Data extracted from a collection:
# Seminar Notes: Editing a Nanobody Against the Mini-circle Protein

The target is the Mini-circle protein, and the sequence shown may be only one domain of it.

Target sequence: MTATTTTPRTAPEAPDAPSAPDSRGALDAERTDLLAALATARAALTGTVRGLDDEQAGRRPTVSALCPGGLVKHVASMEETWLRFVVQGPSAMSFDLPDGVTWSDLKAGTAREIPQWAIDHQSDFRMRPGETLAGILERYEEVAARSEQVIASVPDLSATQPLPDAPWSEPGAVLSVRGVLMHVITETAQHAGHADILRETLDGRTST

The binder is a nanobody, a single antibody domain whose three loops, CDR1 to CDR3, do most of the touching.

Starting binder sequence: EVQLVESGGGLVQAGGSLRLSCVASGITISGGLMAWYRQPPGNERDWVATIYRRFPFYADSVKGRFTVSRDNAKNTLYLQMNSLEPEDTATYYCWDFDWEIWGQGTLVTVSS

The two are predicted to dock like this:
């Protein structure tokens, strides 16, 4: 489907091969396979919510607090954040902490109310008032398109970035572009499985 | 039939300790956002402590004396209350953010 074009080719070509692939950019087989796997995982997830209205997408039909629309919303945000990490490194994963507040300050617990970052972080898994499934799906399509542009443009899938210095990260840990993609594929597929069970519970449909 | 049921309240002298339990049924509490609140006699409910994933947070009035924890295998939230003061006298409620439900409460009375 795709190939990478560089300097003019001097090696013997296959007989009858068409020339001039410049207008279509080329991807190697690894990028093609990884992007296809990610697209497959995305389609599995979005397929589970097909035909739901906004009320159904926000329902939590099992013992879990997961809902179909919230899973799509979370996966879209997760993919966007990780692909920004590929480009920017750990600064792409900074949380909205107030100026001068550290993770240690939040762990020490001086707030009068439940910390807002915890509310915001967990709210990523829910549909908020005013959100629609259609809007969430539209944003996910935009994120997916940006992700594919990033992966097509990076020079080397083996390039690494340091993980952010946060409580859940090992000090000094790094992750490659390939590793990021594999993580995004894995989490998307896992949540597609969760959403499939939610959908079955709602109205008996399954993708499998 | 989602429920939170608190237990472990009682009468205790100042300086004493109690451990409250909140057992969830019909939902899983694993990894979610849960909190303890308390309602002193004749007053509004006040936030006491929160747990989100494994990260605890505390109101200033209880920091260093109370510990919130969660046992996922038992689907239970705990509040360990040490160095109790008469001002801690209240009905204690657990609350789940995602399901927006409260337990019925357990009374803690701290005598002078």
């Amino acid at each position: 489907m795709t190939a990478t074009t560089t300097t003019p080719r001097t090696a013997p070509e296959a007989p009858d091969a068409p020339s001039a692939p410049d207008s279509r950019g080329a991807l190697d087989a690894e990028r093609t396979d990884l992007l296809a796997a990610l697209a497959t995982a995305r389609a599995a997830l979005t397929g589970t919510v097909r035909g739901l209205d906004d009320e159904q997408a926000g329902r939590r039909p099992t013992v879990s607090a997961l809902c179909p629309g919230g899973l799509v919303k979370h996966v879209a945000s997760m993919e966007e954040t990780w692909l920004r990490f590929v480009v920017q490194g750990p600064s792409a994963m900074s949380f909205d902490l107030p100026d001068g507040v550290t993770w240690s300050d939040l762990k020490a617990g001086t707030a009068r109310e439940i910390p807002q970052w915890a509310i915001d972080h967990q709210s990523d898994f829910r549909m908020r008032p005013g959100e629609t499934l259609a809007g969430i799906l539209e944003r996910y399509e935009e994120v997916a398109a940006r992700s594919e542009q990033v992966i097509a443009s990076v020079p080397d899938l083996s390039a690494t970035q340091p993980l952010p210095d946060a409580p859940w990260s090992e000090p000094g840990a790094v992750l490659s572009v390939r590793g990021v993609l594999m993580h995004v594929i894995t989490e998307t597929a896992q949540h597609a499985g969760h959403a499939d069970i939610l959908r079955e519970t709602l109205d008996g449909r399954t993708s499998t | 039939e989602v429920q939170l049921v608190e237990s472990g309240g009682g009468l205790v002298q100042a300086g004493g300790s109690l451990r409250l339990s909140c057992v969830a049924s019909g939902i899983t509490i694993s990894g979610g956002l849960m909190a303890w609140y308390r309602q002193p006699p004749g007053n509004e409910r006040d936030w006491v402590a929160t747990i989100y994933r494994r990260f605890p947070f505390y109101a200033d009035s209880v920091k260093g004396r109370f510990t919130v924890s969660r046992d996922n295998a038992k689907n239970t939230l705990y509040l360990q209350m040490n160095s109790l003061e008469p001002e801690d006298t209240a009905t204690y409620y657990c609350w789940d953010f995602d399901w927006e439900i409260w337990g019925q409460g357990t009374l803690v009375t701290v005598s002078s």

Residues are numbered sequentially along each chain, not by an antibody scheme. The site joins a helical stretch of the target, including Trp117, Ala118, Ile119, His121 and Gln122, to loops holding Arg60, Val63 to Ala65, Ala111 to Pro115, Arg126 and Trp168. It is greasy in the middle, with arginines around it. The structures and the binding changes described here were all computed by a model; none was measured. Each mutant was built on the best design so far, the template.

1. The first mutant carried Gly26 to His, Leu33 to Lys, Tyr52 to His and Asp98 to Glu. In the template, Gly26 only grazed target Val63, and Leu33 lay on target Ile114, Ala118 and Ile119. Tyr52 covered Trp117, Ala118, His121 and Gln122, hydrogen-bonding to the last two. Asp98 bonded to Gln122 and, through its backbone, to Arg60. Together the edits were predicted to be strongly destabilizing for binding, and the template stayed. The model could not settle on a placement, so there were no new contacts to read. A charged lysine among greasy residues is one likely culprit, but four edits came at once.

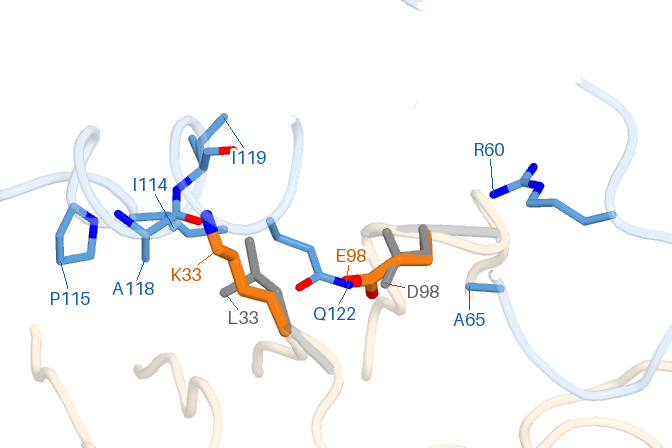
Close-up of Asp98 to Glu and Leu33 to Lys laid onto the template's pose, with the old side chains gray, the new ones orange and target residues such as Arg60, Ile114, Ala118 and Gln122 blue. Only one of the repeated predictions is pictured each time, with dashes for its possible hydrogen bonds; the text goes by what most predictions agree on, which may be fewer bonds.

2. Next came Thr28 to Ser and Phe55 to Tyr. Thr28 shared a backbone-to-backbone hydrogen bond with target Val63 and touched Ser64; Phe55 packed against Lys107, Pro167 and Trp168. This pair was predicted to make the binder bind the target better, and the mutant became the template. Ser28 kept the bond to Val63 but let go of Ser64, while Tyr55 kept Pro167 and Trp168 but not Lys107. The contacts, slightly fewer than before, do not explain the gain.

• [TASK TO COMPLETE] Quote the records in their entirety, keeping the wording exact and excluding pictures.

• [WORKED SOLUTION]
# Seminar Notes: Editing a Nanobody Against the Mini-circle Protein

The target is the Mini-circle protein, and the sequence shown may be only one domain of it.

Target sequence: MTATTTTPRTAPEAPDAPSAPDSRGALDAERTDLLAALATARAALTGTVRGLDDEQAGRRPTVSALCPGGLVKHVASMEETWLRFVVQGPSAMSFDLPDGVTWSDLKAGTAREIPQWAIDHQSDFRMRPGETLAGILERYEEVAARSEQVIASVPDLSATQPLPDAPWSEPGAVLSVRGVLMHVITETAQHAGHADILRETLDGRTST

The binder is a nanobody, a single antibody domain whose three loops, CDR1 to CDR3, do most of the touching.

Starting binder sequence: EVQLVESGGGLVQAGGSLRLSCVASGITISGGLMAWYRQPPGNERDWVATIYRRFPFYADSVKGRFTVSRDNAKNTLYLQMNSLEPEDTATYYCWDFDWEIWGQGTLVTVSS

The two are predicted to dock like this:
């Protein structure tokens, strides 16, 4: 489907091969396979919510607090954040902490109310008032398109970035572009499985 | 039939300790956002402590004396209350953010 074009080719070509692939950019087989796997995982997830209205997408039909629309919303945000990490490194994963507040300050617990970052972080898994499934799906399509542009443009899938210095990260840990993609594929597929069970519970449909 | 049921309240002298339990049924509490609140006699409910994933947070009035924890295998939230003061006298409620439900409460009375 795709190939990478560089300097003019001097090696013997296959007989009858068409020339001039410049207008279509080329991807190697690894990028093609990884992007296809990610697209497959995305389609599995979005397929589970097909035909739901906004009320159904926000329902939590099992013992879990997961809902179909919230899973799509979370996966879209997760993919966007990780692909920004590929480009920017750990600064792409900074949380909205107030100026001068550290993770240690939040762990020490001086707030009068439940910390807002915890509310915001967990709210990523829910549909908020005013959100629609259609809007969430539209944003996910935009994120997916940006992700594919990033992966097509990076020079080397083996390039690494340091993980952010946060409580859940090992000090000094790094992750490659390939590793990021594999993580995004894995989490998307896992949540597609969760959403499939939610959908079955709602109205008996399954993708499998 | 989602429920939170608190237990472990009682009468205790100042300086004493109690451990409250909140057992969830019909939902899983694993990894979610849960909190303890308390309602002193004749007053509004006040936030006491929160747990989100494994990260605890505390109101200033209880920091260093109370510990919130969660046992996922038992689907239970705990509040360990040490160095109790008469001002801690209240009905204690657990609350789940995602399901927006409260337990019925357990009374803690701290005598002078």
């Amino acid at each position: 489907m795709t190939a990478t074009t560089t300097t003019p080719r001097t090696a013997p070509e296959a007989p009858d091969a068409p020339s001039a692939p410049d207008s279509r950019g080329a991807l190697d087989a690894e990028r093609t396979d990884l992007l296809a796997a990610l697209a497959t995982a995305r389609a599995a997830l979005t397929g589970t919510v097909r035909g739901l209205d906004d009320e159904q997408a926000g329902r939590r039909p099992t013992v879990s607090a997961l809902c179909p629309g919230g899973l799509v919303k979370h996966v879209a945000s997760m993919e966007e954040t990780w692909l920004r990490f590929v480009v920017q490194g750990p600064s792409a994963m900074s949380f909205d902490l107030p100026d001068g507040v550290t993770w240690s300050d939040l762990k020490a617990g001086t707030a009068r109310e439940i910390p807002q970052w915890a509310i915001d972080h967990q709210s990523d898994f829910r549909m908020r008032p005013g959100e629609t499934l259609a809007g969430i799906l539209e944003r996910y399509e935009e994120v997916a398109a940006r992700s594919e542009q990033v992966i097509a443009s990076v020079p080397d899938l083996s390039a690494t970035q340091p993980l952010p210095d946060a409580p859940w990260s090992e000090p000094g840990a790094v992750l490659s572009v390939r590793g990021v993609l594999m993580h995004v594929i894995t989490e998307t597929a896992q949540h597609a499985g969760h959403a499939d069970i939610l959908r079955e519970t709602l109205d008996g449909r399954t993708s499998t | 039939e989602v429920q939170l049921v608190e237990s472990g309240g009682g009468l205790v002298q100042a300086g004493g300790s109690l451990r409250l339990s909140c057992v969830a049924s019909g939902i899983t509490i694993s990894g979610g956002l849960m909190a303890w609140y308390r309602q002193p006699p004749g007053n509004e409910r006040d936030w006491v402590a929160t747990i989100y994933r494994r990260f605890p947070f505390y109101a200033d009035s209880v920091k260093g004396r109370f510990t919130v924890s969660r046992d996922n295998a038992k689907n239970t939230l705990y509040l360990q209350m040490n160095s109790l003061e008469p001002e801690d006298t209240a009905t204690y409620y657990c609350w789940d953010f995602d399901w927006e439900i409260w337990g019925q409460g357990t009374l803690v009375t701290v005598s002078s």

Residues are numbered sequentially along each chain, not by an antibody scheme. The site joins a helical stretch of the target, including Trp117, Ala118, Ile119, His121 and Gln122, to loops holding Arg60, Val63 to Ala65, Ala111 to Pro115, Arg126 and Trp168. It is greasy in the middle, with arginines around it. The structures and the binding changes described here were all computed by a model; none was measured. Each mutant was built on the best design so far, the template.

1. The first mutant carried Gly26 to His, Leu33 to Lys, Tyr52 to His and Asp98 to Glu. In the template, Gly26 only grazed target Val63, and Leu33 lay on target Ile114, Ala118 and Ile119. Tyr52 covered Trp117, Ala118, His121 and Gln122, hydrogen-bonding to the last two. Asp98 bonded to Gln122 and, through its backbone, to Arg60. Together the edits were predicted to be strongly destabilizing for binding, and the template stayed. The model could not settle on a placement, so there were no new contacts to read. A charged lysine among greasy residues is one likely culprit, but four edits came at once.

Close-up of Asp98 to Glu and Leu33 to Lys laid onto the template's pose, with the old side chains gray, the new ones orange and target residues such as Arg60, Ile114, Ala118 and Gln122 blue. Only one of the repeated predictions is pictured each time, with dashes for its possible hydrogen bonds; the text goes by what most predictions agree on, which may be fewer bonds.

2. Next came Thr28 to Ser and Phe55 to Tyr. Thr28 shared a backbone-to-backbone hydrogen bond with target Val63 and touched Ser64; Phe55 packed against Lys107, Pro167 and Trp168. This pair was predicted to make the binder bind the target better, and the mutant became the template. Ser28 kept the bond to Val63 but let go of Ser64, while Tyr55 kept Pro167 and Trp168 but not Lys107. The contacts, slightly fewer than before, do not explain the gain.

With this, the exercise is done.